- INSTRUCTIONS FOR THE TASK -
All entries below must be written out verbatim, and the images must be dropped.

- THE DATA -
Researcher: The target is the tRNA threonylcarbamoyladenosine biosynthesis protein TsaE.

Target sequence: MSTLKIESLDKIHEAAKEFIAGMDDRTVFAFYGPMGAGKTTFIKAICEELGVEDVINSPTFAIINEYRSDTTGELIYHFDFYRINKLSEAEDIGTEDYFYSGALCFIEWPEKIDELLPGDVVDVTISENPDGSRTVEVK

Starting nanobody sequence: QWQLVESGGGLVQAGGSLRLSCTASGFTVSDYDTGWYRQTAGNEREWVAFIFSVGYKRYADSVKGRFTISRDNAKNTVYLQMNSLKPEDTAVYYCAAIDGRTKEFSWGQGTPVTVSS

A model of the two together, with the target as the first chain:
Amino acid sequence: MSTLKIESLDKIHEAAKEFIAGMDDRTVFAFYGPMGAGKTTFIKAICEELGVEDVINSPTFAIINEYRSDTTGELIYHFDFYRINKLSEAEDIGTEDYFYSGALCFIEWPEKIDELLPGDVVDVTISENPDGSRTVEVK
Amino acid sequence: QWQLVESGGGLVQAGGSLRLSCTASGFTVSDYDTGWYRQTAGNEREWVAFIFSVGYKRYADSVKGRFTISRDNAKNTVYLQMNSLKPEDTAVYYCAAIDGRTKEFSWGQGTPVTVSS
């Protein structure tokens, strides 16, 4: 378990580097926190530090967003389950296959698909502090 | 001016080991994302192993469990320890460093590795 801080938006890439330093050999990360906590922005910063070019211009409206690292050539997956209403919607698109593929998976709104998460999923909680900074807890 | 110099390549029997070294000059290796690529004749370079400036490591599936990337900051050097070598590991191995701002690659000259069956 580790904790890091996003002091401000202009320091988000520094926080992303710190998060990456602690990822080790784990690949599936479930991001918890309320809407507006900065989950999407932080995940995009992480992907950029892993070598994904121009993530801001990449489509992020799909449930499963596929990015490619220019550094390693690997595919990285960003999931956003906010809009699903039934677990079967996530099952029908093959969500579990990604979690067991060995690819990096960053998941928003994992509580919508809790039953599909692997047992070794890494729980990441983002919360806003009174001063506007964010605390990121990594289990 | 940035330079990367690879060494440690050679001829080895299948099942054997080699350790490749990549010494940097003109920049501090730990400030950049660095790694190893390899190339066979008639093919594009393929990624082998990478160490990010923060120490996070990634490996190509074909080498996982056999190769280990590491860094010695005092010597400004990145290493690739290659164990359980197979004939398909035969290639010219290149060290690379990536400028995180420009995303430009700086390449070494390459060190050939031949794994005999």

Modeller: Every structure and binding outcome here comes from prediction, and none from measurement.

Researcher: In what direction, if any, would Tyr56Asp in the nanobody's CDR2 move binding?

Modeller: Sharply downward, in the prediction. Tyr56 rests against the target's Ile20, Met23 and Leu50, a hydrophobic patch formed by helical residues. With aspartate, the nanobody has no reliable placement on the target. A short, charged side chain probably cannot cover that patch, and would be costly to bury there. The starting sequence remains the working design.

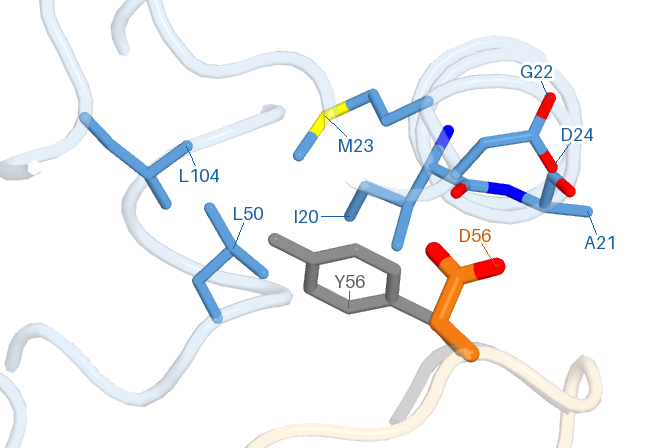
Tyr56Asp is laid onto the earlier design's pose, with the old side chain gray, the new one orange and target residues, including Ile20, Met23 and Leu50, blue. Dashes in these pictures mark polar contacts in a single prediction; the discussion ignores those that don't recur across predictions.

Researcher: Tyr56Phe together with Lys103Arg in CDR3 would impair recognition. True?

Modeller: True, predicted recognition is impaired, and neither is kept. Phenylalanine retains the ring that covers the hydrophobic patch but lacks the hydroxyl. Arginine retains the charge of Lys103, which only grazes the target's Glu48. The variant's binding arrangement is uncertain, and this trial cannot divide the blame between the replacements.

- ANSWER BOX -
Researcher: The target is the tRNA threonylcarbamoyladenosine biosynthesis protein TsaE.

Target sequence: MSTLKIESLDKIHEAAKEFIAGMDDRTVFAFYGPMGAGKTTFIKAICEELGVEDVINSPTFAIINEYRSDTTGELIYHFDFYRINKLSEAEDIGTEDYFYSGALCFIEWPEKIDELLPGDVVDVTISENPDGSRTVEVK

Starting nanobody sequence: QWQLVESGGGLVQAGGSLRLSCTASGFTVSDYDTGWYRQTAGNEREWVAFIFSVGYKRYADSVKGRFTISRDNAKNTVYLQMNSLKPEDTAVYYCAAIDGRTKEFSWGQGTPVTVSS

A model of the two together, with the target as the first chain:
Amino acid sequence: MSTLKIESLDKIHEAAKEFIAGMDDRTVFAFYGPMGAGKTTFIKAICEELGVEDVINSPTFAIINEYRSDTTGELIYHFDFYRINKLSEAEDIGTEDYFYSGALCFIEWPEKIDELLPGDVVDVTISENPDGSRTVEVK
Amino acid sequence: QWQLVESGGGLVQAGGSLRLSCTASGFTVSDYDTGWYRQTAGNEREWVAFIFSVGYKRYADSVKGRFTISRDNAKNTVYLQMNSLKPEDTAVYYCAAIDGRTKEFSWGQGTPVTVSS
């Protein structure tokens, strides 16, 4: 378990580097926190530090967003389950296959698909502090 | 001016080991994302192993469990320890460093590795 801080938006890439330093050999990360906590922005910063070019211009409206690292050539997956209403919607698109593929998976709104998460999923909680900074807890 | 110099390549029997070294000059290796690529004749370079400036490591599936990337900051050097070598590991191995701002690659000259069956 580790904790890091996003002091401000202009320091988000520094926080992303710190998060990456602690990822080790784990690949599936479930991001918890309320809407507006900065989950999407932080995940995009992480992907950029892993070598994904121009993530801001990449489509992020799909449930499963596929990015490619220019550094390693690997595919990285960003999931956003906010809009699903039934677990079967996530099952029908093959969500579990990604979690067991060995690819990096960053998941928003994992509580919508809790039953599909692997047992070794890494729980990441983002919360806003009174001063506007964010605390990121990594289990 | 940035330079990367690879060494440690050679001829080895299948099942054997080699350790490749990549010494940097003109920049501090730990400030950049660095790694190893390899190339066979008639093919594009393929990624082998990478160490990010923060120490996070990634490996190509074909080498996982056999190769280990590491860094010695005092010597400004990145290493690739290659164990359980197979004939398909035969290639010219290149060290690379990536400028995180420009995303430009700086390449070494390459060190050939031949794994005999």

Modeller: Every structure and binding outcome here comes from prediction, and none from measurement.

Researcher: In what direction, if any, would Tyr56Asp in the nanobody's CDR2 move binding?

Modeller: Sharply downward, in the prediction. Tyr56 rests against the target's Ile20, Met23 and Leu50, a hydrophobic patch formed by helical residues. With aspartate, the nanobody has no reliable placement on the target. A short, charged side chain probably cannot cover that patch, and would be costly to bury there. The starting sequence remains the working design.

Tyr56Asp is laid onto the earlier design's pose, with the old side chain gray, the new one orange and target residues, including Ile20, Met23 and Leu50, blue. Dashes in these pictures mark polar contacts in a single prediction; the discussion ignores those that don't recur across predictions.

Researcher: Tyr56Phe together with Lys103Arg in CDR3 would impair recognition. True?

Modeller: True, predicted recognition is impaired, and neither is kept. Phenylalanine retains the ring that covers the hydrophobic patch but lacks the hydroxyl. Arginine retains the charge of Lys103, which only grazes the target's Glu48. The variant's binding arrangement is uncertain, and this trial cannot divide the blame between the replacements.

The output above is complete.